Any discussion of the CFM56’s future must note its exceptional reliability. When the -7 was introduced, its predicted mean time between overhaul was 20,000 hr., but engines operating in clement conditions have lasted up to one-third longer—to the consternation of some MRO providers.

Given this reliability and a production rate that peaked only last year, the bow wave of CFM56 overhauls is yet to arrive. CFM56-7 maintenance spending will jump from $3.3 billion to $4.2 billion next year, stabilize until 2022, and then steadily rise to $6.5 billion by 2026, predicts Aviation Week’s 2017 Commercial Aviation Fleet & MRO Forecast.

“We are seeing an upward trend for CFM56-5B and -7B shop visits, as more are due for scheduled maintenance, and we expect the trend to continue in the next year or so,” says Choo Han Khoon, executive vice president of engine total support at ST Aerospace.

Lufthansa Technik

‹berholung eines CFM56-7B-Triebwerks bei der Lufthansa Technik in Hamburg. / Overhaul of a CFM56-7B engine at Lufthansa Technik in Hamburg.

Better-than-predicted reliability and a long production run mean that CFM56-7 maintenance won’t peak until the mid-2020s.


Maintenance spending on the A320’s CFM56-5B powerplant will grow less dramatically than on the -7B but is still expected to rise by about one-third in the next 10 years.

In contrast, the mature CFM56-3 represents a shrinking market for MRO providers. Rather than overhaul such old engines, many operators decide instead to tear them down for parts or lease-in a replacement that still retains some service life.

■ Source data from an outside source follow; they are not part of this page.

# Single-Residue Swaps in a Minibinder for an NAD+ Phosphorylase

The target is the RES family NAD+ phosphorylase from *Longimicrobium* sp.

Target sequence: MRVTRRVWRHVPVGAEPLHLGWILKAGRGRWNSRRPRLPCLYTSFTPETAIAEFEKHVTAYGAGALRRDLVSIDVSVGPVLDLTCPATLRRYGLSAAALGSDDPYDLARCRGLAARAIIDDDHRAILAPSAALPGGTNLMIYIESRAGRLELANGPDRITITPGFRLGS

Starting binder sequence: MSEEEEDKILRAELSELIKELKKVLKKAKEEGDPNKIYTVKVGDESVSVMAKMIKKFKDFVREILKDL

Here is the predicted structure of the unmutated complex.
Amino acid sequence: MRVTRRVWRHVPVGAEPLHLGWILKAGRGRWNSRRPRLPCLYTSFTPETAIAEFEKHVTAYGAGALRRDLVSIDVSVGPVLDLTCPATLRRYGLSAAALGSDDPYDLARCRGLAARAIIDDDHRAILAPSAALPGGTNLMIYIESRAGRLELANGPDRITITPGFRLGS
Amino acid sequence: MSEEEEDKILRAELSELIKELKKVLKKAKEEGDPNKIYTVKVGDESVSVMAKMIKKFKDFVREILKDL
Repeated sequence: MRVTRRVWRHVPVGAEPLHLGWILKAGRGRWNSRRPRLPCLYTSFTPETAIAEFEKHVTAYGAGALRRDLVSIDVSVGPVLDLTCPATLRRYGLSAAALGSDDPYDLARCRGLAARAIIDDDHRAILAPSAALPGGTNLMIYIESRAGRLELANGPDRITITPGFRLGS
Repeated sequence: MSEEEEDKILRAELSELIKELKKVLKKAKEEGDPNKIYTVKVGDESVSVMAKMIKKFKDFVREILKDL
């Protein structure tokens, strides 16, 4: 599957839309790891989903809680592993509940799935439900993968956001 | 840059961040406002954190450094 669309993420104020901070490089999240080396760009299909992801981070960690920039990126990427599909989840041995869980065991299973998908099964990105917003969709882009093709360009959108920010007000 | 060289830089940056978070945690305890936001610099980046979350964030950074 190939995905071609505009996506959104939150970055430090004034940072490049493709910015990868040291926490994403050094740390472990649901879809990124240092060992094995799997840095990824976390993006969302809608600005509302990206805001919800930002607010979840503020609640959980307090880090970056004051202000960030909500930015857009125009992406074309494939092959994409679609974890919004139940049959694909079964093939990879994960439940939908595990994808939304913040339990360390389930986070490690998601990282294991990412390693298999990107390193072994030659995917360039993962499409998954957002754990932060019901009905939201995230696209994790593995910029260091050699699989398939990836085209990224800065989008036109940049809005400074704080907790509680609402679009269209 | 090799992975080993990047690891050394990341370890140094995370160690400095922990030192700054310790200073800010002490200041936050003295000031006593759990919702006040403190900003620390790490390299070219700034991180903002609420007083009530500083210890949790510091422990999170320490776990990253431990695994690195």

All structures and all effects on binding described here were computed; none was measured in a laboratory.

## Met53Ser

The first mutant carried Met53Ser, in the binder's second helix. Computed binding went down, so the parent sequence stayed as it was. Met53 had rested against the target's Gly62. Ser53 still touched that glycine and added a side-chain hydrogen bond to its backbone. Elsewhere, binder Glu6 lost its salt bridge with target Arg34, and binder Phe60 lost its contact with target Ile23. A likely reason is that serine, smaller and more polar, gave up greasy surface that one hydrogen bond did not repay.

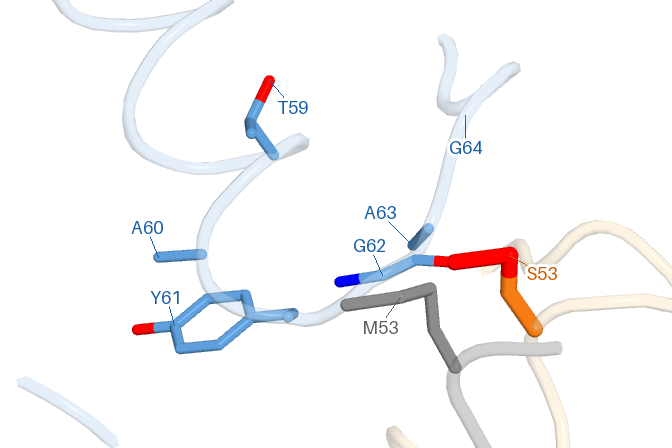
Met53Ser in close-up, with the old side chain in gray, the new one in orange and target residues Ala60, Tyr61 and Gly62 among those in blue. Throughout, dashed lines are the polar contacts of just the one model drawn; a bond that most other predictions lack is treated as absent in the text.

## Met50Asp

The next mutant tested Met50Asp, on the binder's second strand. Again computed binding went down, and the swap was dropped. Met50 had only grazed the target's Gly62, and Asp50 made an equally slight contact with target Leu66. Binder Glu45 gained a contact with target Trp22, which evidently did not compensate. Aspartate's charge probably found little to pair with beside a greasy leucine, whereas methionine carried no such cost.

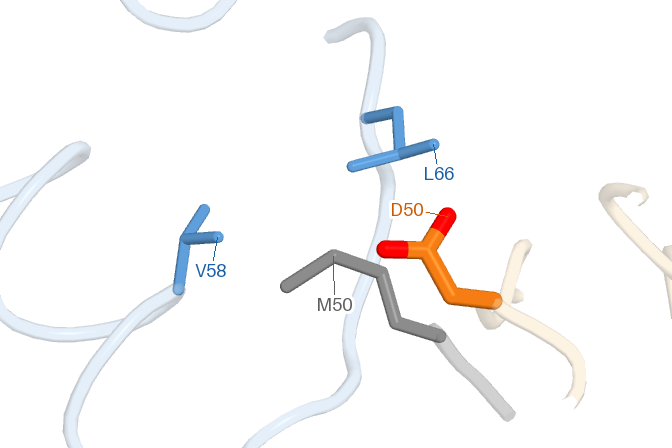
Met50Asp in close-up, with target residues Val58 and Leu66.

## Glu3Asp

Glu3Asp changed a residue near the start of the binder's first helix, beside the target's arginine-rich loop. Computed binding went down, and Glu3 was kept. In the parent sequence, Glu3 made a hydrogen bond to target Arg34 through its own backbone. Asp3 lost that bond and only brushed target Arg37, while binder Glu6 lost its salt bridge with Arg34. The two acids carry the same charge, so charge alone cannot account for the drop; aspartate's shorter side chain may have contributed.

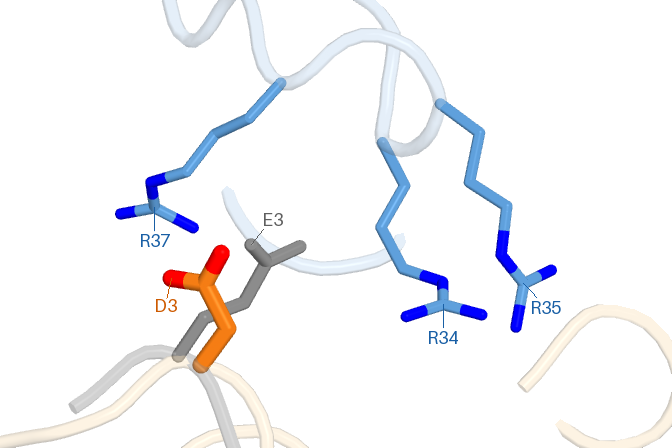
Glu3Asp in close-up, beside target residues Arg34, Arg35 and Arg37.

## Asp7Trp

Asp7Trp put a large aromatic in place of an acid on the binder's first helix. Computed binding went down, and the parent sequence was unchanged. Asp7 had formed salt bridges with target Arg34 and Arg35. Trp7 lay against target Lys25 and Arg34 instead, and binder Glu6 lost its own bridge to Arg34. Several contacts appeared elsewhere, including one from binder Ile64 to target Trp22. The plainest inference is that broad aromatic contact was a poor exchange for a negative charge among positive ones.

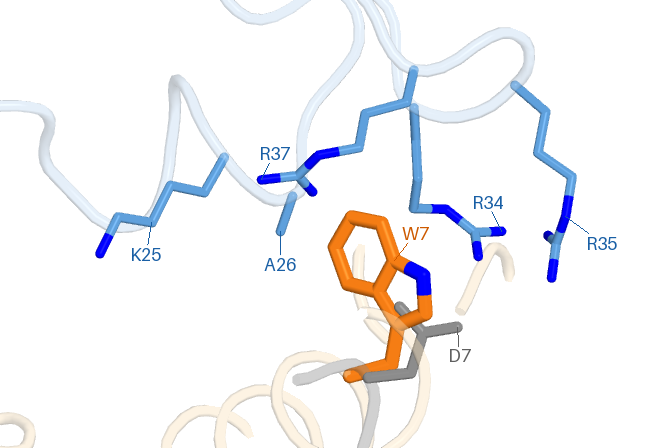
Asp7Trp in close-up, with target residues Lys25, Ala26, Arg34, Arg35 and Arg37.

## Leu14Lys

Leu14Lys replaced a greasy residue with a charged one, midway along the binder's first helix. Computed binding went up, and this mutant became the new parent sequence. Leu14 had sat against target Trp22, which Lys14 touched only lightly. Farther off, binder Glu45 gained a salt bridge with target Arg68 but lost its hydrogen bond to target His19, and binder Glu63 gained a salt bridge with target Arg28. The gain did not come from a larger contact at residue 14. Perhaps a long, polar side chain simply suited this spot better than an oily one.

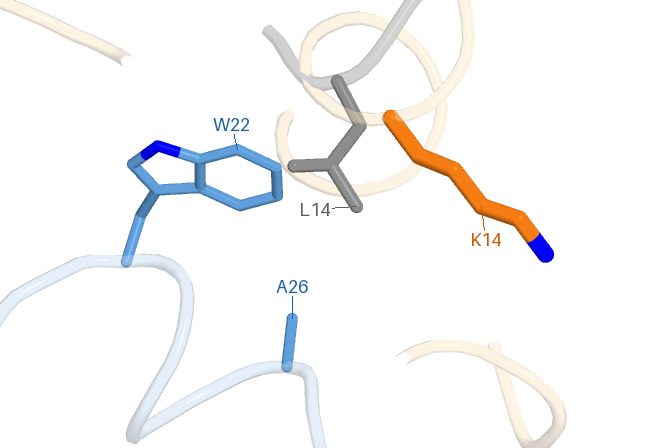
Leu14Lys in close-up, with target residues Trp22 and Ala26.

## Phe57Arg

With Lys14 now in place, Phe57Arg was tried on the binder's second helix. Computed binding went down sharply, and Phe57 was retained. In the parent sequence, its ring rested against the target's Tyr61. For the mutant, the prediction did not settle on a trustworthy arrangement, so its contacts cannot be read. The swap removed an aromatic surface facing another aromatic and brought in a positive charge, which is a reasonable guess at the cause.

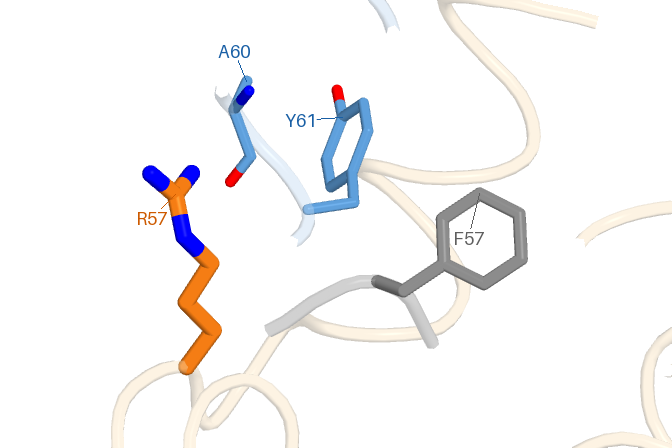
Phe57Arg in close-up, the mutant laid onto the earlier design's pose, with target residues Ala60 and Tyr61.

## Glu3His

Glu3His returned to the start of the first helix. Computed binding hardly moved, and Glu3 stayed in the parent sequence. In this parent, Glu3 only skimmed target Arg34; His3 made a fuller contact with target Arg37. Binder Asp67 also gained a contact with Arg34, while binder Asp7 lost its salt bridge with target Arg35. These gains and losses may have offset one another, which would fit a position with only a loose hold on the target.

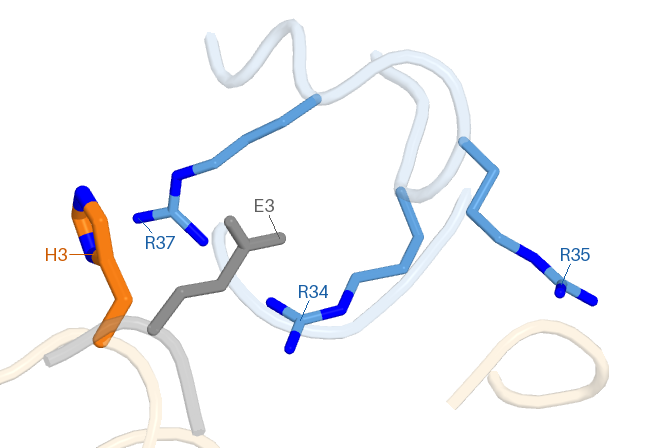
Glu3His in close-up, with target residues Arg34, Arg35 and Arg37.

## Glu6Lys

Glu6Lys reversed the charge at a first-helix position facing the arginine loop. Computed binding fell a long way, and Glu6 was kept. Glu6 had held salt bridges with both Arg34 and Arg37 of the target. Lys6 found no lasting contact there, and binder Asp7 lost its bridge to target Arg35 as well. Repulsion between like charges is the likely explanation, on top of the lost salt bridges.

Aviation Week forecasts that the CFM56-3 fleet will drop to 525 from 1,970 engines by 2026, and that MRO demand will fall to $74 million from $479 million.

The Maintenance Market

The CFM56 has more MRO options than any other engine. Globally, 42 facilities offer CFM56 overhauls and even Pratt & Whitney maintains its competitor’s powerplant. Unlike widebody engine OEMs, CFM has not tried to dominate the aftermarket, so a healthy mix of independent MROs, airline affiliates and OEMs all offer services. This deep market helps keep maintenance prices down and is, according to lessors, a major factor behind the enduring residual values of CFM56-5 and -7 engines.

CFM has promised to keep maintenance costs for the Leap at a similar level to the -7 and -5. This should ease the transition from CFM56 to Leap, although wavering buyers will pay close attention to the reliability of the new powerplant, which incorporates several new technologies.

That said, more than half of Leap engines have been sold with an OEM maintenance contract, a much higher proportion than for the CFM56. CFM Services, which provides the maintenance, is now a joint effort between Safran and GE; the two manufacturing partners once competed in the CFM56 aftermarket. The OEMs service about one-third of the global CFM56 fleet.

Such changes might not bode well for MRO pricing. Discussing Rolls-Royce’s ubiquitous TotalCare contracts, one customer tells Inside MRO: “We can’t tell if it is a good offer or not because there’s nothing to compare it with.”

Nonetheless, the sheer volume of Leap orders, now over 12,000, should ensure that independent MRO providers will eventually develop the needed overhaul capabilities.